(Records from a data collection)
▬▬▬▬▬▬▬▬▬▬

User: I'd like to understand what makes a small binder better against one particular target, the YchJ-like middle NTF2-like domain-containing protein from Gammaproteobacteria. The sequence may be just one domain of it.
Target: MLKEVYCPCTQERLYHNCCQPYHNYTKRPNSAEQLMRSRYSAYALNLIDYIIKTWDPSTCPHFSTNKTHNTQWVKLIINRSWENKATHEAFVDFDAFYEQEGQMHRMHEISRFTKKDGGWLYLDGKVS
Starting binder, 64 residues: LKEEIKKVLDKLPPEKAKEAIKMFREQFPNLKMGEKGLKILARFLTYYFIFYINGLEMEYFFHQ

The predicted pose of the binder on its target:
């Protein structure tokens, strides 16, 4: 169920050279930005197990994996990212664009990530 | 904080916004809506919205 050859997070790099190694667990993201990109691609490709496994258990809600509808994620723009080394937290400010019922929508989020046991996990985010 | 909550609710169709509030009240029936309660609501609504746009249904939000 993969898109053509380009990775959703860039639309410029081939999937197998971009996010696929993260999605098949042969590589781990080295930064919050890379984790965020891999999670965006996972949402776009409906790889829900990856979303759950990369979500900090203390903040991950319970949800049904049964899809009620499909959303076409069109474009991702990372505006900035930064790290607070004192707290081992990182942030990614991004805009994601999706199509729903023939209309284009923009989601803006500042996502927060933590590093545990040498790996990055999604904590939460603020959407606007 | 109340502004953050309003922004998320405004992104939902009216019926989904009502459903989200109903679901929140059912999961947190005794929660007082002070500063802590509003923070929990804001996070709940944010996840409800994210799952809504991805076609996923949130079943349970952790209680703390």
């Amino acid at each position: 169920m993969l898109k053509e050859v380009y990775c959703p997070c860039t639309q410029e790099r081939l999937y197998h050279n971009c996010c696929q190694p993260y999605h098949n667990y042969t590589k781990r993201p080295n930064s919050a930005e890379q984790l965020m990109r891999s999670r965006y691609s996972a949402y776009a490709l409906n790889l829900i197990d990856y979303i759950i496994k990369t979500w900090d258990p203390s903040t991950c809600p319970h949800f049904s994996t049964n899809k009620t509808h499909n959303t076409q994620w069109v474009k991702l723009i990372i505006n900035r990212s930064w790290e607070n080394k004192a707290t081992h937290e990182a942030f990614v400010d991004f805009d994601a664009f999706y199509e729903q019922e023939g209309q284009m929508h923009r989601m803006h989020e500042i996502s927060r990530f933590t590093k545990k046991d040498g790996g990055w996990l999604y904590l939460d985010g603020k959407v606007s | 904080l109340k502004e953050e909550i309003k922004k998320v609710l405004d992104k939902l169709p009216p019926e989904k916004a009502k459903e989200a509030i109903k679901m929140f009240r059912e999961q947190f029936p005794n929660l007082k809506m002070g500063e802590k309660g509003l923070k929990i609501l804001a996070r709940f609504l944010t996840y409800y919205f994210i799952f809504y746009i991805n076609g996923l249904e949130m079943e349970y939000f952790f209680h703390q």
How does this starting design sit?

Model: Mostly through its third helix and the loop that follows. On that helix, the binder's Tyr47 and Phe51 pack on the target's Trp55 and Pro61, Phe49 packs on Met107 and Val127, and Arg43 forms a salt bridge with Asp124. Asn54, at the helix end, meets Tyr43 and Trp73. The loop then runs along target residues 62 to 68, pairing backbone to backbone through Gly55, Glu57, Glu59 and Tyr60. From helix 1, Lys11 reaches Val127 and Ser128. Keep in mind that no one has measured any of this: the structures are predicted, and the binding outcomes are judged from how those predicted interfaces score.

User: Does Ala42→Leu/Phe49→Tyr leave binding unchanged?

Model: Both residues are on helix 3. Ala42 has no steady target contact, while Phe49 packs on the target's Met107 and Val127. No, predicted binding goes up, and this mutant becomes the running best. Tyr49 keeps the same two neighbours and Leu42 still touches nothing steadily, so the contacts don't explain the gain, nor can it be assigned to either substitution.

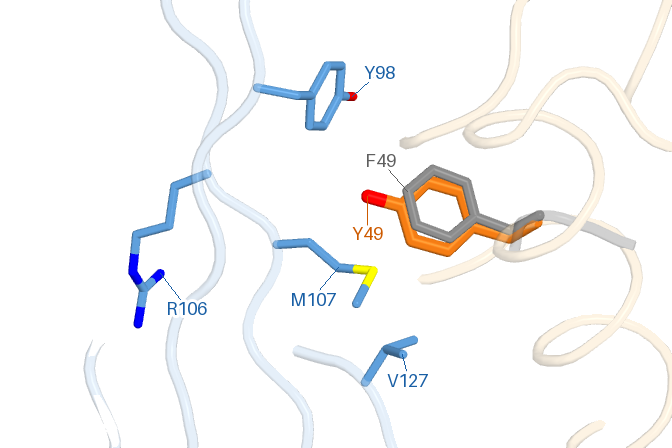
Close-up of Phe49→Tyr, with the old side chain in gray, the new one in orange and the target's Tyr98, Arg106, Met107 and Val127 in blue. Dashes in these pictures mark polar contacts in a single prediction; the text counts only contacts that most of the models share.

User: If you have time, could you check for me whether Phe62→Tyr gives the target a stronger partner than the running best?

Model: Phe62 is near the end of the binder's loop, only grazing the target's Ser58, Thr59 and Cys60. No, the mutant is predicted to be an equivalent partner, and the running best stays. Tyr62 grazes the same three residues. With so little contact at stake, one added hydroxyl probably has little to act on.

▬▬▬▬▬▬▬▬▬▬

### TO DO
With images omitted, output the data exactly as given.

### EXERCISE SOLUTION
User: I'd like to understand what makes a small binder better against one particular target, the YchJ-like middle NTF2-like domain-containing protein from Gammaproteobacteria. The sequence may be just one domain of it.
Target: MLKEVYCPCTQERLYHNCCQPYHNYTKRPNSAEQLMRSRYSAYALNLIDYIIKTWDPSTCPHFSTNKTHNTQWVKLIINRSWENKATHEAFVDFDAFYEQEGQMHRMHEISRFTKKDGGWLYLDGKVS
Starting binder, 64 residues: LKEEIKKVLDKLPPEKAKEAIKMFREQFPNLKMGEKGLKILARFLTYYFIFYINGLEMEYFFHQ

The predicted pose of the binder on its target:
């Protein structure tokens, strides 16, 4: 169920050279930005197990994996990212664009990530 | 904080916004809506919205 050859997070790099190694667990993201990109691609490709496994258990809600509808994620723009080394937290400010019922929508989020046991996990985010 | 909550609710169709509030009240029936309660609501609504746009249904939000 993969898109053509380009990775959703860039639309410029081939999937197998971009996010696929993260999605098949042969590589781990080295930064919050890379984790965020891999999670965006996972949402776009409906790889829900990856979303759950990369979500900090203390903040991950319970949800049904049964899809009620499909959303076409069109474009991702990372505006900035930064790290607070004192707290081992990182942030990614991004805009994601999706199509729903023939209309284009923009989601803006500042996502927060933590590093545990040498790996990055999604904590939460603020959407606007 | 109340502004953050309003922004998320405004992104939902009216019926989904009502459903989200109903679901929140059912999961947190005794929660007082002070500063802590509003923070929990804001996070709940944010996840409800994210799952809504991805076609996923949130079943349970952790209680703390």
């Amino acid at each position: 169920m993969l898109k053509e050859v380009y990775c959703p997070c860039t639309q410029e790099r081939l999937y197998h050279n971009c996010c696929q190694p993260y999605h098949n667990y042969t590589k781990r993201p080295n930064s919050a930005e890379q984790l965020m990109r891999s999670r965006y691609s996972a949402y776009a490709l409906n790889l829900i197990d990856y979303i759950i496994k990369t979500w900090d258990p203390s903040t991950c809600p319970h949800f049904s994996t049964n899809k009620t509808h499909n959303t076409q994620w069109v474009k991702l723009i990372i505006n900035r990212s930064w790290e607070n080394k004192a707290t081992h937290e990182a942030f990614v400010d991004f805009d994601a664009f999706y199509e729903q019922e023939g209309q284009m929508h923009r989601m803006h989020e500042i996502s927060r990530f933590t590093k545990k046991d040498g790996g990055w996990l999604y904590l939460d985010g603020k959407v606007s | 904080l109340k502004e953050e909550i309003k922004k998320v609710l405004d992104k939902l169709p009216p019926e989904k916004a009502k459903e989200a509030i109903k679901m929140f009240r059912e999961q947190f029936p005794n929660l007082k809506m002070g500063e802590k309660g509003l923070k929990i609501l804001a996070r709940f609504l944010t996840y409800y919205f994210i799952f809504y746009i991805n076609g996923l249904e949130m079943e349970y939000f952790f209680h703390q």
How does this starting design sit?

Model: Mostly through its third helix and the loop that follows. On that helix, the binder's Tyr47 and Phe51 pack on the target's Trp55 and Pro61, Phe49 packs on Met107 and Val127, and Arg43 forms a salt bridge with Asp124. Asn54, at the helix end, meets Tyr43 and Trp73. The loop then runs along target residues 62 to 68, pairing backbone to backbone through Gly55, Glu57, Glu59 and Tyr60. From helix 1, Lys11 reaches Val127 and Ser128. Keep in mind that no one has measured any of this: the structures are predicted, and the binding outcomes are judged from how those predicted interfaces score.

User: Does Ala42→Leu/Phe49→Tyr leave binding unchanged?

Model: Both residues are on helix 3. Ala42 has no steady target contact, while Phe49 packs on the target's Met107 and Val127. No, predicted binding goes up, and this mutant becomes the running best. Tyr49 keeps the same two neighbours and Leu42 still touches nothing steadily, so the contacts don't explain the gain, nor can it be assigned to either substitution.

Close-up of Phe49→Tyr, with the old side chain in gray, the new one in orange and the target's Tyr98, Arg106, Met107 and Val127 in blue. Dashes in these pictures mark polar contacts in a single prediction; the text counts only contacts that most of the models share.

User: If you have time, could you check for me whether Phe62→Tyr gives the target a stronger partner than the running best?

Model: Phe62 is near the end of the binder's loop, only grazing the target's Ser58, Thr59 and Cys60. No, the mutant is predicted to be an equivalent partner, and the running best stays. Tyr62 grazes the same three residues. With so little contact at stake, one added hydroxyl probably has little to act on.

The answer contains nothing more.